Presentation Information
[10a-E208-8]DFT analysis on adsorption mechanism of the NiFe/hBN interface
〇(D)Naohiro Matsumoto1, Mitsuharu Uemoto1, Tomoya Ono1 (1.Kobe Univ.)
Keywords:
first-principles calculation,two-dimensional materials
Magnesium oxide (MgO) is widely used as a tunnel barrier layer in magnetic tunnel junctions (MTJs), but it suffers from issues such as oxygen defects and lattice mismatch with ferromagnetic electrodes. Recently, two-dimensional (2D) materials have attracted attention as alternative tunnel barriers. In this study, density functional theory (DFT) calculations were performed to investigate the atomic and electronic structures of the permalloy/hBN interface.
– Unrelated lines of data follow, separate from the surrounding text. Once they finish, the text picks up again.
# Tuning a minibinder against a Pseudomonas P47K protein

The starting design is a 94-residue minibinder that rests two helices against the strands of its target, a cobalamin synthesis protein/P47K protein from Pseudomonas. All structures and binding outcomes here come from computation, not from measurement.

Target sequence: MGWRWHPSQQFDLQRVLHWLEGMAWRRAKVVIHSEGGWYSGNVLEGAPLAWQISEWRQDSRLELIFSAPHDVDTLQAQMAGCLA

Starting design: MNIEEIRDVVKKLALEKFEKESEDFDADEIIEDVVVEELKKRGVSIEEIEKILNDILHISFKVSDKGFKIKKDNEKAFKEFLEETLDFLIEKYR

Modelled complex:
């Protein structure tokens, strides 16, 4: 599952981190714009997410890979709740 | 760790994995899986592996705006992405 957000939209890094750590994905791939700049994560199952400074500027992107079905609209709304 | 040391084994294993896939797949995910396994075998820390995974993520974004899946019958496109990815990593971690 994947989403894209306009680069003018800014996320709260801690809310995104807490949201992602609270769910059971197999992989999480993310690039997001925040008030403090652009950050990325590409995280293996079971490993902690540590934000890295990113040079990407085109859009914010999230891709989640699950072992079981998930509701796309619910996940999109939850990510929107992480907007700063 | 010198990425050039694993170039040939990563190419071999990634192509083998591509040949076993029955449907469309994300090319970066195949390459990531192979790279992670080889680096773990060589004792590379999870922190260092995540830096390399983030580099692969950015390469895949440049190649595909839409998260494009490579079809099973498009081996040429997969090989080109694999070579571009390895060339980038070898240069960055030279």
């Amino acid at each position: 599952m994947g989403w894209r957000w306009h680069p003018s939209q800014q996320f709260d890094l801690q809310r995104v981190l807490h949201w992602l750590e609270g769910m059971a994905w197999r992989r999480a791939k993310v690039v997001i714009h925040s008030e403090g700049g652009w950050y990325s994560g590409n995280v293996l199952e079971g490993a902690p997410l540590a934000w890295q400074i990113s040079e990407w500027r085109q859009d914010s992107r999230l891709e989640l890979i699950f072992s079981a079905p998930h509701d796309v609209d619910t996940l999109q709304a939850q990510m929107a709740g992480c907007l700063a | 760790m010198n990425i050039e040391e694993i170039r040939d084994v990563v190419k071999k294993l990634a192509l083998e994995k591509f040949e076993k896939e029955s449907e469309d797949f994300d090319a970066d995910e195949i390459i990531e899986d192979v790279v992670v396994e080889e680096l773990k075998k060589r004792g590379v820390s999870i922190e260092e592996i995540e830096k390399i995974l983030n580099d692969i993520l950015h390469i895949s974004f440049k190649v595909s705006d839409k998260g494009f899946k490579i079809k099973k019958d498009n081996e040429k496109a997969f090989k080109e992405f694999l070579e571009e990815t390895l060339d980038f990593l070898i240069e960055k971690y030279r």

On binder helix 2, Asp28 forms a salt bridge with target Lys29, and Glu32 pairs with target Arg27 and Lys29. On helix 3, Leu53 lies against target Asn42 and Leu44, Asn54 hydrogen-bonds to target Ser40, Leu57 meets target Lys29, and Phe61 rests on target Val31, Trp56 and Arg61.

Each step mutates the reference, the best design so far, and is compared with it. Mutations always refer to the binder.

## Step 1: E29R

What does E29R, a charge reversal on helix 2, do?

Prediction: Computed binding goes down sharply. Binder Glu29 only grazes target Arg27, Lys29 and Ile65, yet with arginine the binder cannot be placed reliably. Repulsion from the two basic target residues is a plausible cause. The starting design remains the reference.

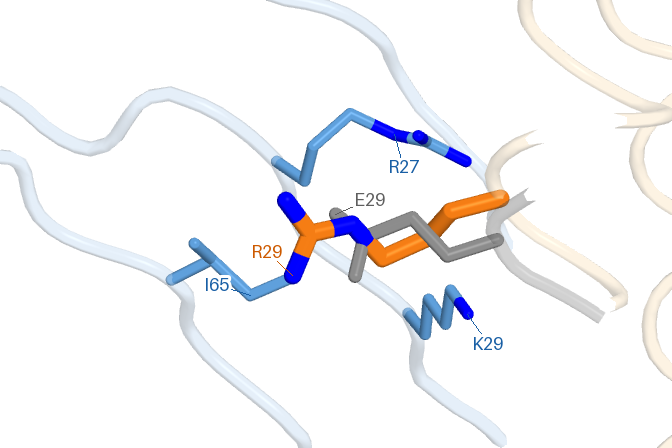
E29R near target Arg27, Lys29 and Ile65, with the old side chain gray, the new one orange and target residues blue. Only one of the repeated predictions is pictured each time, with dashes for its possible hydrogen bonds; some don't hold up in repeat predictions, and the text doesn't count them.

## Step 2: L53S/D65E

Structural optimization revealed that the most stable configuration is achieved when the N atom in hBN is adsorbed on the Fe top site. Crystal orbital Hamilton population (COHP) analysis showed that Fe–N orbital hybridization forms bonding states below the Fermi level in the minority-spin channel, stabilizing the interface. Furthermore, electronic structure analyses revealed hybridized Fe 3d-derived states within the hBN band gap after adsorption. These interface states are expected to enhance electron tunneling, indicating the potential of the permalloy/hBN interface for high-performance MTJ applications.